The £1.66m project was largely financed by the European Union’s European Regional Development Fund, as well as by national bodies and contributions from the islanders.
Borrego Springs demonstration microgrid: California
The town of Borrego Springs, home to 3,400 people, is located around 90 miles east of San Diego and at the furthest end of a gas and electric transmission line.

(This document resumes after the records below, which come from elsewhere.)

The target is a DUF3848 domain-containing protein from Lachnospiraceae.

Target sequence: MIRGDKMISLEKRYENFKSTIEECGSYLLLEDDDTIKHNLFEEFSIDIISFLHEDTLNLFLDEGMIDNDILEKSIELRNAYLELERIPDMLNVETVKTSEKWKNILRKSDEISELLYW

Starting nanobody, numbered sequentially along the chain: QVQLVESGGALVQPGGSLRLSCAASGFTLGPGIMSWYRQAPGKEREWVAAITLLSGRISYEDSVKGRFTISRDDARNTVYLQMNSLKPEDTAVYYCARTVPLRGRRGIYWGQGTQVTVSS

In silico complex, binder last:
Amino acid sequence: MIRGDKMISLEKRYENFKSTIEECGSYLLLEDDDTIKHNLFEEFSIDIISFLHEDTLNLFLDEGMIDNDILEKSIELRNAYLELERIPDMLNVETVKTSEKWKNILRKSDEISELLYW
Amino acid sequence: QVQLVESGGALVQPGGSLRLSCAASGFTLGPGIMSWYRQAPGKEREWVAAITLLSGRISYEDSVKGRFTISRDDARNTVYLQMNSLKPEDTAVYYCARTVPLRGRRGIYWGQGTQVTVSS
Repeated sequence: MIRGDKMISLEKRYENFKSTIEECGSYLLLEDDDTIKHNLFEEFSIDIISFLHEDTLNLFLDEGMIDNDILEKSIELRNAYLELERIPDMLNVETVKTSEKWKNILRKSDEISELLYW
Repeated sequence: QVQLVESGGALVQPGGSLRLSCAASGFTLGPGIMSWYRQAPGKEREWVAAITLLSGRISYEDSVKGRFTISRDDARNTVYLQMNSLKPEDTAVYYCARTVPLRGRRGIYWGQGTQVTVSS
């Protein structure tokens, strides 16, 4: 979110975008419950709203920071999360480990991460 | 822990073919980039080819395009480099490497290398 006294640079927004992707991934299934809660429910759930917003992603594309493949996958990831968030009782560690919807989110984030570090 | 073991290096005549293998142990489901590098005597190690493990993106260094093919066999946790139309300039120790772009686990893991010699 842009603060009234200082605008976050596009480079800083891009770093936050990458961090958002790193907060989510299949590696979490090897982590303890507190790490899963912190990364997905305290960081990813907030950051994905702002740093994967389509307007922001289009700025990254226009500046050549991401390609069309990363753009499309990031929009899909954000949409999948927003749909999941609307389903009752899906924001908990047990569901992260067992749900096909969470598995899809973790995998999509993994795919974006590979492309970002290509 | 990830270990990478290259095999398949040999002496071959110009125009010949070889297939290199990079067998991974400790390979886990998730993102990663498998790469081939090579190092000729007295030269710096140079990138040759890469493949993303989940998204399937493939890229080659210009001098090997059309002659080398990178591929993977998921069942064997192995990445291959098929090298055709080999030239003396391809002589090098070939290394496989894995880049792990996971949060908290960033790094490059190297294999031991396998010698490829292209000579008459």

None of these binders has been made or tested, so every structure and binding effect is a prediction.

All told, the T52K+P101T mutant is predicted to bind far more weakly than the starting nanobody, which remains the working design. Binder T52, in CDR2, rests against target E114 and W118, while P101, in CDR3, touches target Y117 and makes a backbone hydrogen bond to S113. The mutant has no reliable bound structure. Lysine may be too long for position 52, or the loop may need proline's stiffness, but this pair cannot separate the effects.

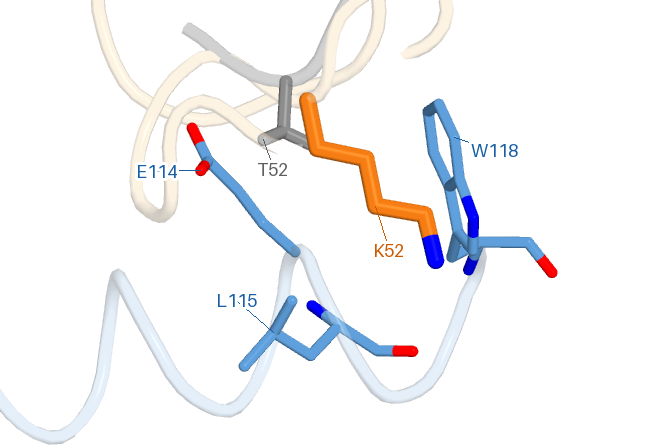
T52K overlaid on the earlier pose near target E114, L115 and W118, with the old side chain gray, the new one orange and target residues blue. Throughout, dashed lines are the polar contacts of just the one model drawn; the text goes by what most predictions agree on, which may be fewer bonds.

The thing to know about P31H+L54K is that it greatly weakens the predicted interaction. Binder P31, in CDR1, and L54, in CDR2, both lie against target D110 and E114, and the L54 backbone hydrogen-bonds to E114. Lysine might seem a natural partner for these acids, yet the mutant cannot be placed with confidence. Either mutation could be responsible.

High winds, forest fires and flash floods, in addition to its distance from the transmission line’s source, means the town is subject to frequent power outages.
Following a particularly bad wildfire in 2007, which took down the transmission line, San Diego Gas & Electric received an $8 m grant from the US Department of Energy to build a demonstration microgrid in the neighbourhood.
A first of its kind in the area, the Borrego Springs microgrid uses smart grid technology that can respond to environmental and system conditions. It can also be disconnected from the main grid during emergencies, supplying energy to the community via onsite resources.
In 2015, the California Energy Commission awarded San Diego Gas & Electric a $5m grant to connect it with a nearby 26MW NRG solar farm, making it the largest microgrid in the country that operates solely on renewable energy.
Carbon-negative Samsø: Denmark
The self-sufficient island of Samsø in Denmark was established in 1997, after it won a competition asking local communities and islands to design and present viable plans for a complete transition to energy independence through the use of renewables.
Now, Samsø is carbon-negative, generating more energy from renewable sources than it consumes. To compensate for carbon emitted from the transport sector, ten offshore and 11 onshore wind turbines were constructed, with a total generation capacity of 34MW.
The carbon footprint of residents now stands at negative 12 tonnes per person per year, with the Danish average being 6.2 tonnes.
The island’s long-term aim is to becoming completely fossil fuel-free by 2030, replacing all oil, gas and coal with renewable alternatives.